Пока Саймон настраивает гитару, Вик допивает уже теплое пиво и ставит бутылку на пол. Оглядывается. The Flux пашут побольше, чем The Relentless в последнее время — в последние два года, если не считать короткой сессии со Свингали в Новом Орлеане. Может, потому, что именно Саймон Остергаард знает, чего хочет, знает, как дойти к своей цели и не собирается размениваться на быструю популярность.
The Relentless взлетели высоко и быстро, но каждый раз, когда Вик смотрит с этой вершины вниз, ему кажется, что вот-вот они все кубарем покатятся к подножью, ломая позвоночники. The Flux, похоже, пытаются найти обходной путь. И уж точно не собираются просить помощи у сильных мира сего (только дурак не догадается, что отец Саймона — тот самый знаменитый продюсер Оливер Остергаард, ага).

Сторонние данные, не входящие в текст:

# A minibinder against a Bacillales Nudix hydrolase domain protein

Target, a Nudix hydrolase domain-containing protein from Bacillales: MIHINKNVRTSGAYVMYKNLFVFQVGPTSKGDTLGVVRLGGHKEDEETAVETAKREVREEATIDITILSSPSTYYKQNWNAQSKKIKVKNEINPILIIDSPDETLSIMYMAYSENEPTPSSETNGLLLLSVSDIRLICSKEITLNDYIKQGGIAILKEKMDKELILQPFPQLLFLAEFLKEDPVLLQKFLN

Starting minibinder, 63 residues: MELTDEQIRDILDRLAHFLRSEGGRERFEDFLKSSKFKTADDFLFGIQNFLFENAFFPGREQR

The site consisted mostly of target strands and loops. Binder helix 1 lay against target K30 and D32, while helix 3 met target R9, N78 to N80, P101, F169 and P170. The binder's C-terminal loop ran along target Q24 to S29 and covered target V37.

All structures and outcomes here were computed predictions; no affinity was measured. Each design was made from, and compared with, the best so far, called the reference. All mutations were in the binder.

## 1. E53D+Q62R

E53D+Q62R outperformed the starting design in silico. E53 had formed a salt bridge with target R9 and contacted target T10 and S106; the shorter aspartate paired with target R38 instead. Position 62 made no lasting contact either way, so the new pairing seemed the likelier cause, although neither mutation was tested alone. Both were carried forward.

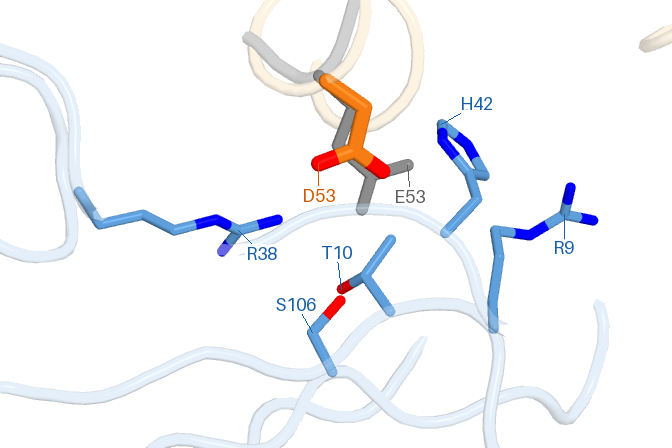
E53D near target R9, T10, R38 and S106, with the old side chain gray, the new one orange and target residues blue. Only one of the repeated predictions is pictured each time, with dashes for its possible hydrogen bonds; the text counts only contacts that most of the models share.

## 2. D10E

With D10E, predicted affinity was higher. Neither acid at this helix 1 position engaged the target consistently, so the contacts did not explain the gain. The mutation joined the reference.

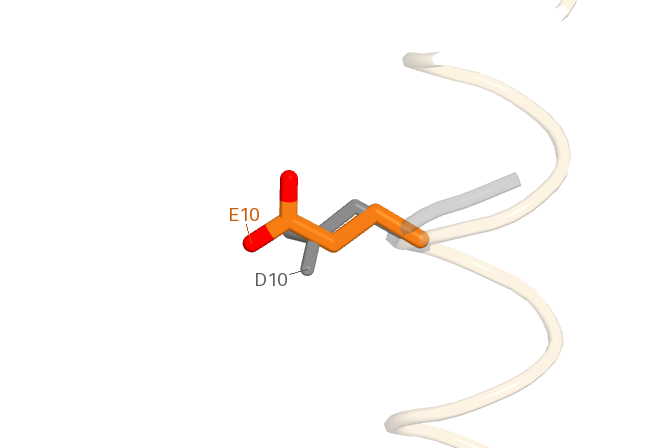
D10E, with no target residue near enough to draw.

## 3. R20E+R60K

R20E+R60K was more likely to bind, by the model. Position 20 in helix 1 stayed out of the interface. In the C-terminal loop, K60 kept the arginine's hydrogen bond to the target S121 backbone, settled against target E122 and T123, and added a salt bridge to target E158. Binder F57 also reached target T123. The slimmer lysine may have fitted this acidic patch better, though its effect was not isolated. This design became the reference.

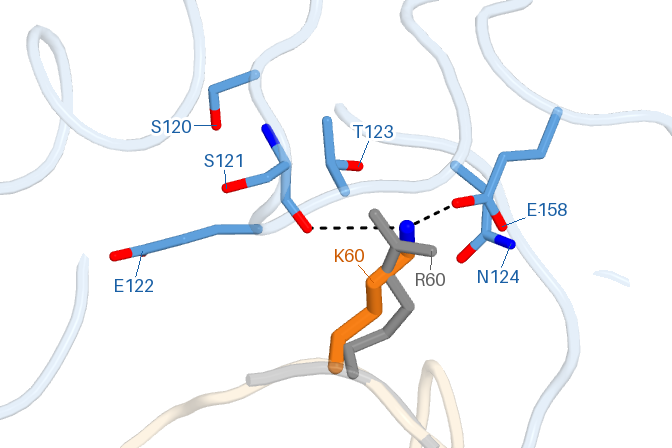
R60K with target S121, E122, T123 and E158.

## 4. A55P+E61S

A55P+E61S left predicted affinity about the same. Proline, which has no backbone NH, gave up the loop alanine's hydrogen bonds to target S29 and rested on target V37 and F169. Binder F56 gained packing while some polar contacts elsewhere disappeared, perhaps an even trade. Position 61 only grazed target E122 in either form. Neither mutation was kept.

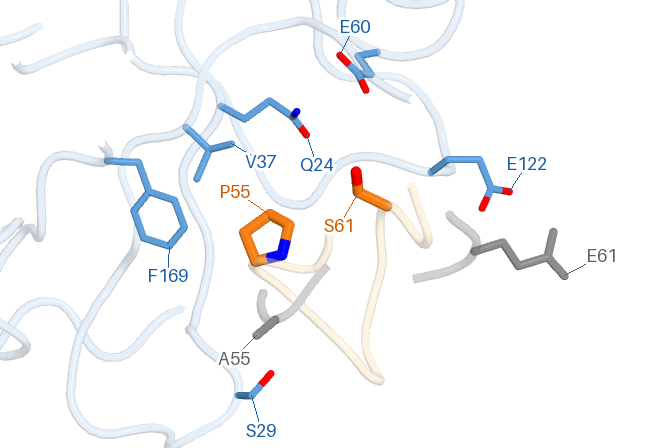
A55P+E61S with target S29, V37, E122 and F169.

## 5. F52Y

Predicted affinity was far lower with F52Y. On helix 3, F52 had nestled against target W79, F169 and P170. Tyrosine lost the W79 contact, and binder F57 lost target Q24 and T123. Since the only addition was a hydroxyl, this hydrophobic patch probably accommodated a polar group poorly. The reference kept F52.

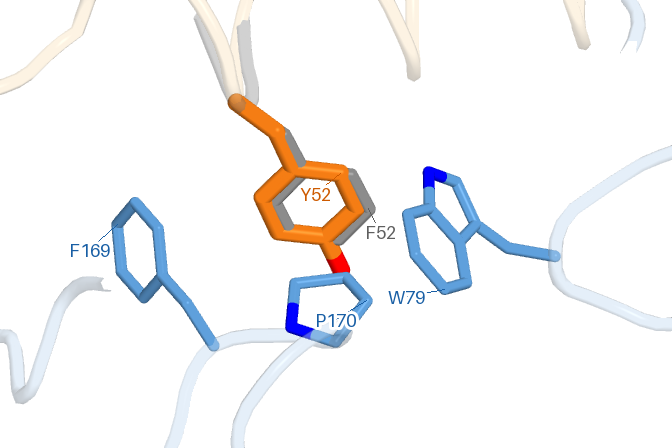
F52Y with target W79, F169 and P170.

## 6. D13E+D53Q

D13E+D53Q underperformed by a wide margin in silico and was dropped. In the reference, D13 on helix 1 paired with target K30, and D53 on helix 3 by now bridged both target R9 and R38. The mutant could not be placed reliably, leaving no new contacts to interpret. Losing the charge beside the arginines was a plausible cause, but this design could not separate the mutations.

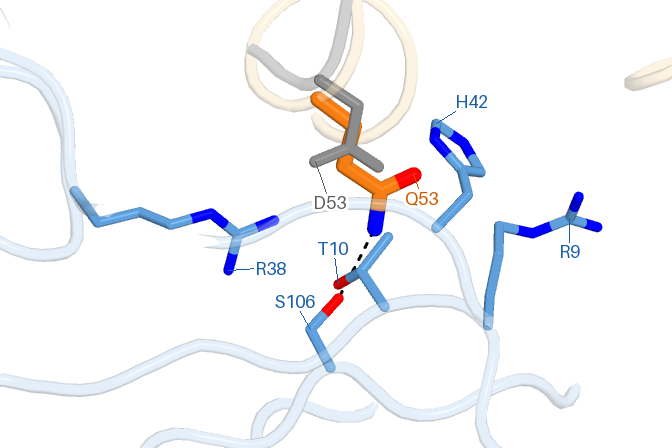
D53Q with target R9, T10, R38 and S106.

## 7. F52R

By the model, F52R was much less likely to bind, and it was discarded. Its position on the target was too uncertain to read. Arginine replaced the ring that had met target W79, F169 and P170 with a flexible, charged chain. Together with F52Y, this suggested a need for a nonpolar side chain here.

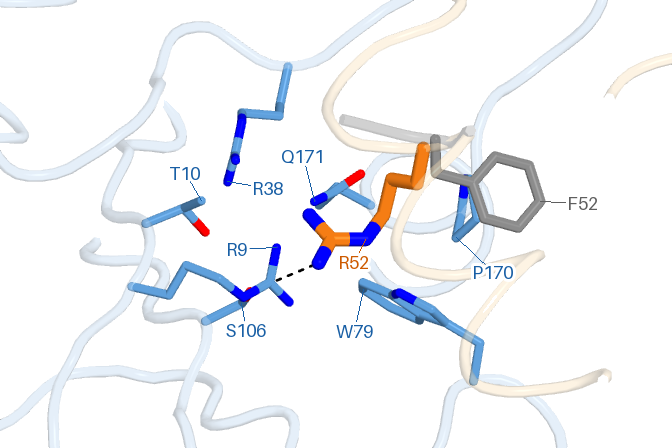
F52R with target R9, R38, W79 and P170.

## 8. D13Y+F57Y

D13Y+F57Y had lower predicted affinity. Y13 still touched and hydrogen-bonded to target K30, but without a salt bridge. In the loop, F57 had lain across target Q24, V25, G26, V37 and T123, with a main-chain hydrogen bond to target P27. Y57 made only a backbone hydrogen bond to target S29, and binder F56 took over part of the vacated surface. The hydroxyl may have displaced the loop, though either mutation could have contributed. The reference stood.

Иногда Вику думается, что, может быть, Джонни реально продал свою гребаную душу Дьяволу, и теперь они все расплачиваются за его ошибки. Может быть, он где-то подписал контракт своей чертовой кровью. Найти бы эту бумажку да сжечь к херам.
Саймон берет первый аккорд.
Не то чтобы его новая песня подходила под репертуар The Flux. Скорее, у Саймона получилась какая-то серенада, которые поют девушкам по окнами, но Вику даже нравится её простая мелодия. Хотя клавиши подошли бы к ней лучше, и Лакота привычно прикидывает аранжировку, пока Саймон перебирает струны акустики.
So bring the lightning, bring the fire, bring the fall
I know I’ll get my heart through.
Got miles to go, but from the day I started crawling
I was on my way to find you.
Не очень эта песня похожа на предыдущие у The Flux, как Вик уже успел понять по видео на Youtube, но любителей баллад Саймон точно зацепит.
Остергаарда прерывают на полуслове прежде, чем Вик успевает высказать свои соображения насчет звучания. Поворот дверной ручки заставляет Саймона резко заткнуться.
— Привет! — в приоткрывшуюся дверь просовывает голову Аманда. Кажется, да, именно эту девчонку зовут Аманда, это про неё Саймон упоминал только что. Она притащилась в Эл-Эй вместе с The Flux. Вроде, даже на укулеле им подыгрывает или что-то такое, Вик уже не помнит. Но зато лишь тупой не заметит, как эта малышка смотрит на Сая. — Ой… — она узнает Вика и тушуется. — Помешала?
Она даже милая, в этих очках, в футболке из мерча The Flux и без косметики, хотя Лакота и привык видеть совершенно других девчонок в окружении музыкантов. Многие, даже отыграв пару концертов на периферии, уже требуют видеть рядом с собой какую-нибудь Джиджи Хадид.
Видимо, не в этом случае.
— Эй, привет, — Саймон цветет улыбкой, что твоя клумба, и Вик ухмыляется про себя: что-то подобное он уже видел когда-то у Фауста на лице, когда тот только познакомился с Гретхен. Может, Остергаард будет умнее.
Есть люди, в которых нужно вцепляться, обнимать и не отпускать никогда, даже если все шторма мира обрушатся, чтобы всё испортить. Есть шансы, выпадающие только раз в жизни, как счастливая карта, которую нужно реализовать, пока не стало слишком поздно.